Quality of Life Drives Patient Preference for Metastatic Renal-Cell Carcinoma Drug

Wayne Kuznar

July 2012, Vol 3, No 5 - ASCO Annual Meeting


Chicago, IL—The surprising results of a randomized trial on patient preference for one cancer therapy over another show that patient-reported quality-of-life (QOL) differences influence treatment preference far more than physicians had imagined, suggested researchers at the 2012 American Society of Clinical Oncology meeting.

In a double-blind, crossover trial, 168 patients with metastatic renal-cell carcinoma (mRCC) were randomized 1:1 to 10 weeks of 800 mg of pazopanib or 50 mg of sunitinib as first-line cancer treatment; after a 2-week washout period, patients received 10 weeks of the alternate treatment. The primary end point was patient preference, measured at 22 weeks.

Because patients with mRCC receive therapies for many months or even years, the team assessed whether the drug toxicity would be significant enough to make patients want to continue treatment with either drug or to switch therapy.

A total of 126 patients completed a preference questionnaire. In the primary analysis, 70% of the patients preferred pazopanib, 22% preferred sunitinib, and 8% cited no preference. After adjustments for a modest sequence effect, the difference in preference was 49% in favor of pazopanib. All other analyses showed a significant preference for pazopanib.

The most common reasons given for pazopanib preference were better QOL and less fatigue. Patients taking pazopanib had fewer dose reductions than those taking sunitinib (13% vs 20%, respectively) and fewer treatment interruptions (6% vs 12%, respectively). Ad verse events (AEs) were compatible with known profiles for both drugs.

The researchers, led by Bernard J. Escudier, MD, from the Institut Gustave Roussy, Villejuif, France, said that they expected patients to prefer one drug over the other because of adverse effects, but “we didn’t ever expect such a big difference between the 2 drugs.”

Physicians may perceive toxicity differences between 2 different therapies as relatively minor, but to patients, even low-grade toxicities over a long period have a significant effect on QOL, according to Dr Escudier and colleagues. How patients feel when they take a drug over many months is not reflected in traditional AE reporting.

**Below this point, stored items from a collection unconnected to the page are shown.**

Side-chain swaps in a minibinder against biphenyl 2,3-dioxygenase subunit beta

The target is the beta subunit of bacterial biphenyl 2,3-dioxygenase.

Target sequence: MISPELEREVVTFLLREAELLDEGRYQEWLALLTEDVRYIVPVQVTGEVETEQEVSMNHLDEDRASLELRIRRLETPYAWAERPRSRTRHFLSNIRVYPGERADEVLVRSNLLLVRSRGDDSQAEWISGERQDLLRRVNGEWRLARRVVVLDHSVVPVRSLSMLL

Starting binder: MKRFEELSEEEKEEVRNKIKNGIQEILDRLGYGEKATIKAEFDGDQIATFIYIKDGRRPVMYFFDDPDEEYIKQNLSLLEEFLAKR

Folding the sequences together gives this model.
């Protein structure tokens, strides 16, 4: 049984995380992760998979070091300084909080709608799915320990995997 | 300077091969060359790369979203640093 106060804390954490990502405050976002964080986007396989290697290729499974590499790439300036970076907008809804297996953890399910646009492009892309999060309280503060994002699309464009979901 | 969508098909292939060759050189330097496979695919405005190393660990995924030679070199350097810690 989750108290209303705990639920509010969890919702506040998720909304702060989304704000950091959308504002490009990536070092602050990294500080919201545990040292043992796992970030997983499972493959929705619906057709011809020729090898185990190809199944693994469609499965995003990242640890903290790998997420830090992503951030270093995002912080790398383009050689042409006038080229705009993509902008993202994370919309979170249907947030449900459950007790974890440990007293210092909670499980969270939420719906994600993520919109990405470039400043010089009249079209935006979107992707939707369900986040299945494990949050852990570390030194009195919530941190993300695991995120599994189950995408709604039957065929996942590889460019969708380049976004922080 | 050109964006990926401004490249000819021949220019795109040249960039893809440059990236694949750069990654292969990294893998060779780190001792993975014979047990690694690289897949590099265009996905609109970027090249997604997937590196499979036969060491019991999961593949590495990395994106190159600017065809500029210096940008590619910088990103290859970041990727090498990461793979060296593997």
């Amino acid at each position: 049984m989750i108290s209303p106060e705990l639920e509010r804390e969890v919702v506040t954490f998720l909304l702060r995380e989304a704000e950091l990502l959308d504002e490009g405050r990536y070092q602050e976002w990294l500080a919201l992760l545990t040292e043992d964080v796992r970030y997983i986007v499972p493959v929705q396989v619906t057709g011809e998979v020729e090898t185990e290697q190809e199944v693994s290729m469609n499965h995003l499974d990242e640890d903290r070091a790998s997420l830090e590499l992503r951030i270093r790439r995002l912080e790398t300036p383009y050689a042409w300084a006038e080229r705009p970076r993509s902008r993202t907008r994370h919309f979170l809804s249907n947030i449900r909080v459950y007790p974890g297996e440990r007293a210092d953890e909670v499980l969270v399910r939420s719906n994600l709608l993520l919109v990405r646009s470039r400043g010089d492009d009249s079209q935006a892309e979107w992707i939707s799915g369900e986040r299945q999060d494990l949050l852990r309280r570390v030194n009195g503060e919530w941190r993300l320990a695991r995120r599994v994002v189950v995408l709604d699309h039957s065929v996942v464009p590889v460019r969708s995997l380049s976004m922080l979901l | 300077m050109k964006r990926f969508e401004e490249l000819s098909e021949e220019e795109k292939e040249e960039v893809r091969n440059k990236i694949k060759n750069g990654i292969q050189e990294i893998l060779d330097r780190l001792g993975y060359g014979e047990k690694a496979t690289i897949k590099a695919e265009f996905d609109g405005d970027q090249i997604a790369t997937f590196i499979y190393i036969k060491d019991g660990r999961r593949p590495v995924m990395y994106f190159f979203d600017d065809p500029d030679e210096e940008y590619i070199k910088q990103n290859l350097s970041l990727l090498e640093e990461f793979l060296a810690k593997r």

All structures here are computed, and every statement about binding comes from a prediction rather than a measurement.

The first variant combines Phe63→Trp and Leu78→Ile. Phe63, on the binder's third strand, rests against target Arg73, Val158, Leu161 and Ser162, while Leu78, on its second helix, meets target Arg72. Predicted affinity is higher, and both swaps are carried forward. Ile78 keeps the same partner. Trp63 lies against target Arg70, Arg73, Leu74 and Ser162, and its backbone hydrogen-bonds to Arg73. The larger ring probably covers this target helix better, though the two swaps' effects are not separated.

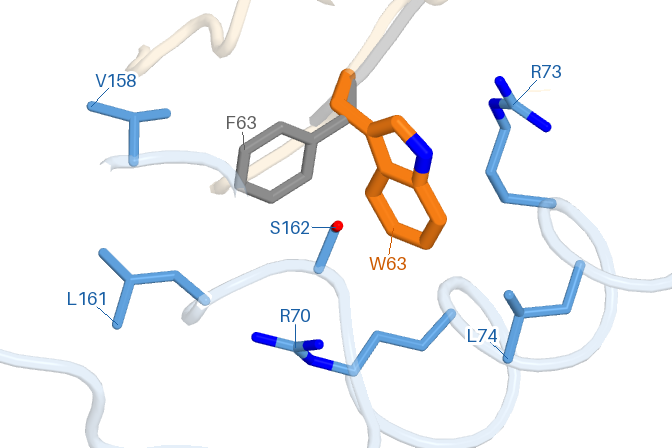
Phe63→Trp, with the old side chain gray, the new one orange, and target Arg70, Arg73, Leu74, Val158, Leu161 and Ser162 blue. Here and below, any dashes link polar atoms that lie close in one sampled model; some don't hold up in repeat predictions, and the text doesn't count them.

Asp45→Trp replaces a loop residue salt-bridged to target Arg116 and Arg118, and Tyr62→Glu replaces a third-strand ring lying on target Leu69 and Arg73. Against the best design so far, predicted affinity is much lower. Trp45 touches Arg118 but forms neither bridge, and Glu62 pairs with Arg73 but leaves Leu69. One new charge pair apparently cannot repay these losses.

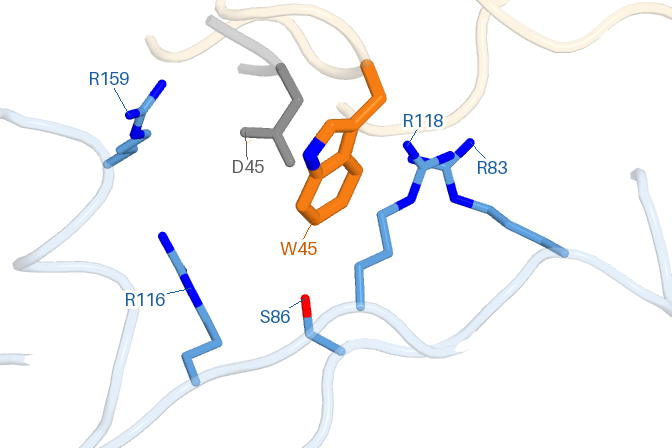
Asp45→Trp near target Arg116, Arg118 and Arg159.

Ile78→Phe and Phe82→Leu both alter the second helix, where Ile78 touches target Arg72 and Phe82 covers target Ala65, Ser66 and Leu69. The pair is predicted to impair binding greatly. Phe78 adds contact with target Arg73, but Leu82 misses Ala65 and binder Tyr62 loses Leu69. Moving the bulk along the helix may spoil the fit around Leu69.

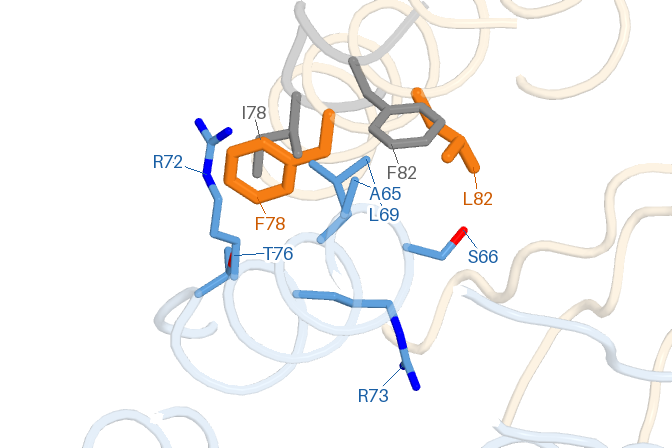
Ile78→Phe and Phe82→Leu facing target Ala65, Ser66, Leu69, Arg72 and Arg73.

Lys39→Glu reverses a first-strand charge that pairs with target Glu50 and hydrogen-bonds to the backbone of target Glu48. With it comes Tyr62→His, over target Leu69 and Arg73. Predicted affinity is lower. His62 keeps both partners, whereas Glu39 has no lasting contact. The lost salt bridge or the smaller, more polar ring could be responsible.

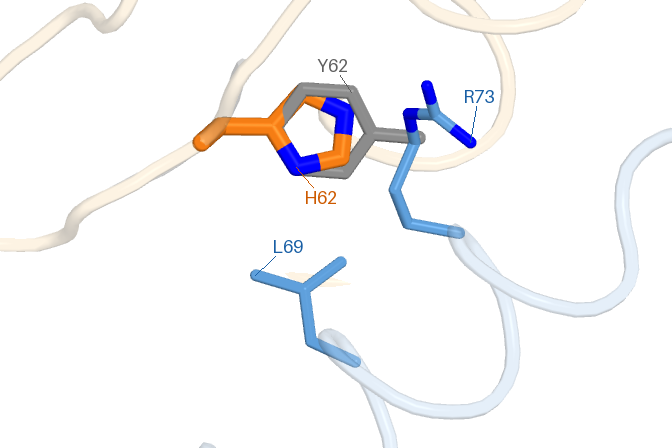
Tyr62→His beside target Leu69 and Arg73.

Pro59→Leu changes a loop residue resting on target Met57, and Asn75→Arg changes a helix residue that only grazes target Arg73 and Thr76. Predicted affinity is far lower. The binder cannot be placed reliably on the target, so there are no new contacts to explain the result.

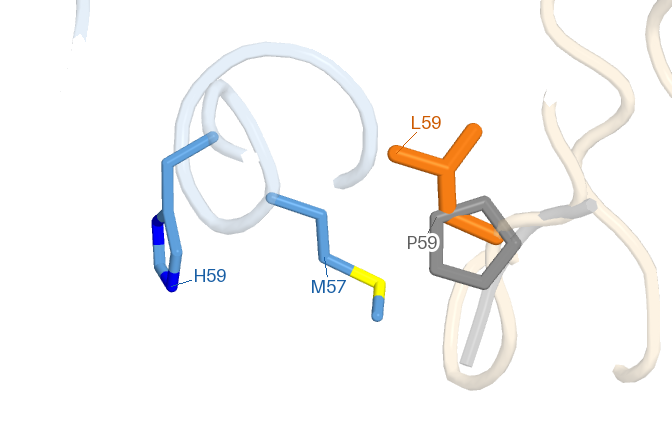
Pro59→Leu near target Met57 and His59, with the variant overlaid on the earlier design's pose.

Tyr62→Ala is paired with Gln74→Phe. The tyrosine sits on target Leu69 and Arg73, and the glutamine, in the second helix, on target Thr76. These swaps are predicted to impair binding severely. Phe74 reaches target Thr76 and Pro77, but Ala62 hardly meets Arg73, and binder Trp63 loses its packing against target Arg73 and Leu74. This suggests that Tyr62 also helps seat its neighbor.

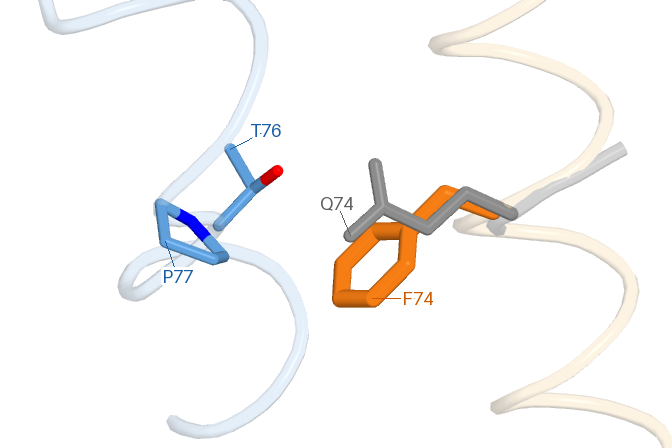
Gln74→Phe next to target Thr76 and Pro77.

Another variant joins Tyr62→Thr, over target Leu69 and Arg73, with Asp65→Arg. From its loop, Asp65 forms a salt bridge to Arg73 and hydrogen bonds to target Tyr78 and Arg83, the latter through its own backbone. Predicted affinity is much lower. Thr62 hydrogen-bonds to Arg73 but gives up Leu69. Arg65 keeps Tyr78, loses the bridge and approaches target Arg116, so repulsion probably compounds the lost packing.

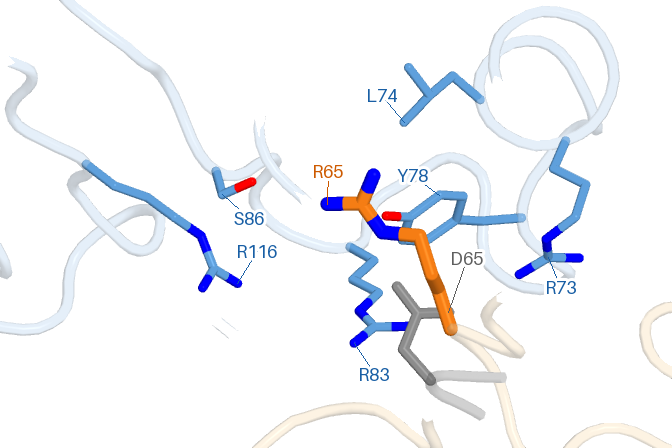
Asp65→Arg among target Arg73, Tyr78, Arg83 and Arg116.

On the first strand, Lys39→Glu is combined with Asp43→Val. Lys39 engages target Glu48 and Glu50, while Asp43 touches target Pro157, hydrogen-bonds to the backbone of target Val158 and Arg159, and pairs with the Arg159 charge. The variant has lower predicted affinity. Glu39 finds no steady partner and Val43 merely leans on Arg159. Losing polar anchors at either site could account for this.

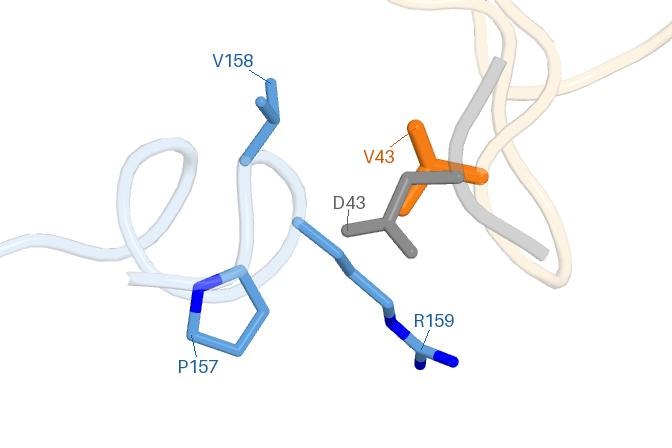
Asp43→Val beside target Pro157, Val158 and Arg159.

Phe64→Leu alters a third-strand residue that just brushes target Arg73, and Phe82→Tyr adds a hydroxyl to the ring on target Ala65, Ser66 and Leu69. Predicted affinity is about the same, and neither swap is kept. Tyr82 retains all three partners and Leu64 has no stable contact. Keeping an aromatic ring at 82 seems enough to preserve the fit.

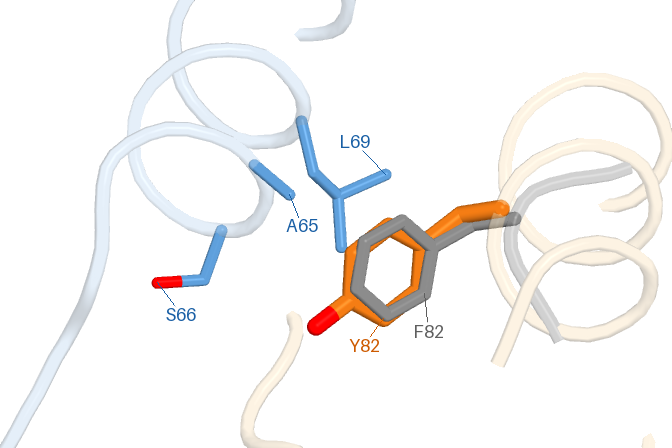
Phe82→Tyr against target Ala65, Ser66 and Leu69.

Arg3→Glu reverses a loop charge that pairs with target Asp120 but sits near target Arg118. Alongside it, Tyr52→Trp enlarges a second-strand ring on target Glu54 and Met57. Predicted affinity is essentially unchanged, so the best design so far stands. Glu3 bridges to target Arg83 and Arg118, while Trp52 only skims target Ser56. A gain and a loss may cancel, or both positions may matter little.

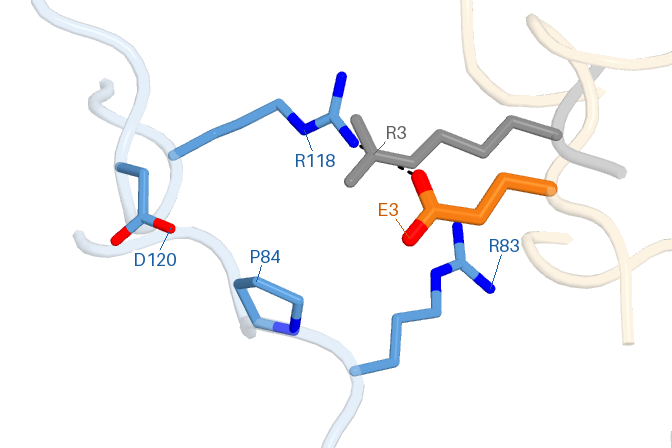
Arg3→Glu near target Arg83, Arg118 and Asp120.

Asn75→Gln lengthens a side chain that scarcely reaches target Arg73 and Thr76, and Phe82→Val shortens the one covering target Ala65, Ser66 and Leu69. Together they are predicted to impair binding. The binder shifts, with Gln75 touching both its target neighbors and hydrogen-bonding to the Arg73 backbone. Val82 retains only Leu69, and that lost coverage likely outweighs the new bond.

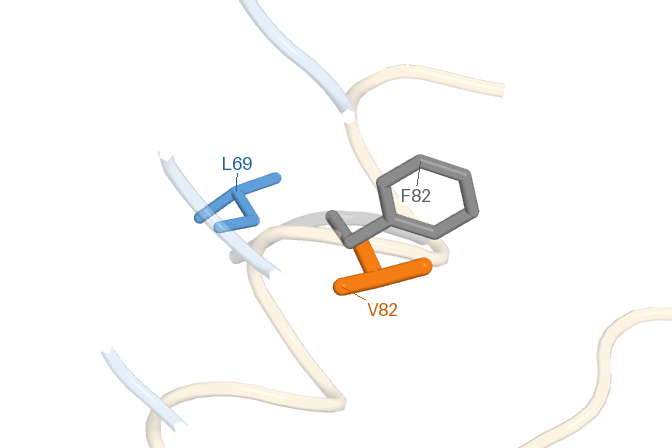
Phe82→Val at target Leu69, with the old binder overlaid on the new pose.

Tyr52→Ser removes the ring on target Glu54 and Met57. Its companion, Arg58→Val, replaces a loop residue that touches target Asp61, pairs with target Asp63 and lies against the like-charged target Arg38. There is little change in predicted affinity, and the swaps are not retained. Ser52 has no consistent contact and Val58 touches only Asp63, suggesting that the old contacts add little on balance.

A survey on physician therapy preferences, which was a secondary end point in this study, showed some difference in physicians’ drug preferences: 60% preferred pazopanib, 21% preferred sunitinib, and 21% had no preference.

Patient-reported outcomes are increasingly being added to traditional efficacy outcomes to better understand the clinical relevance of differences in drug toxicities, Dr Escudier and colleagues noted.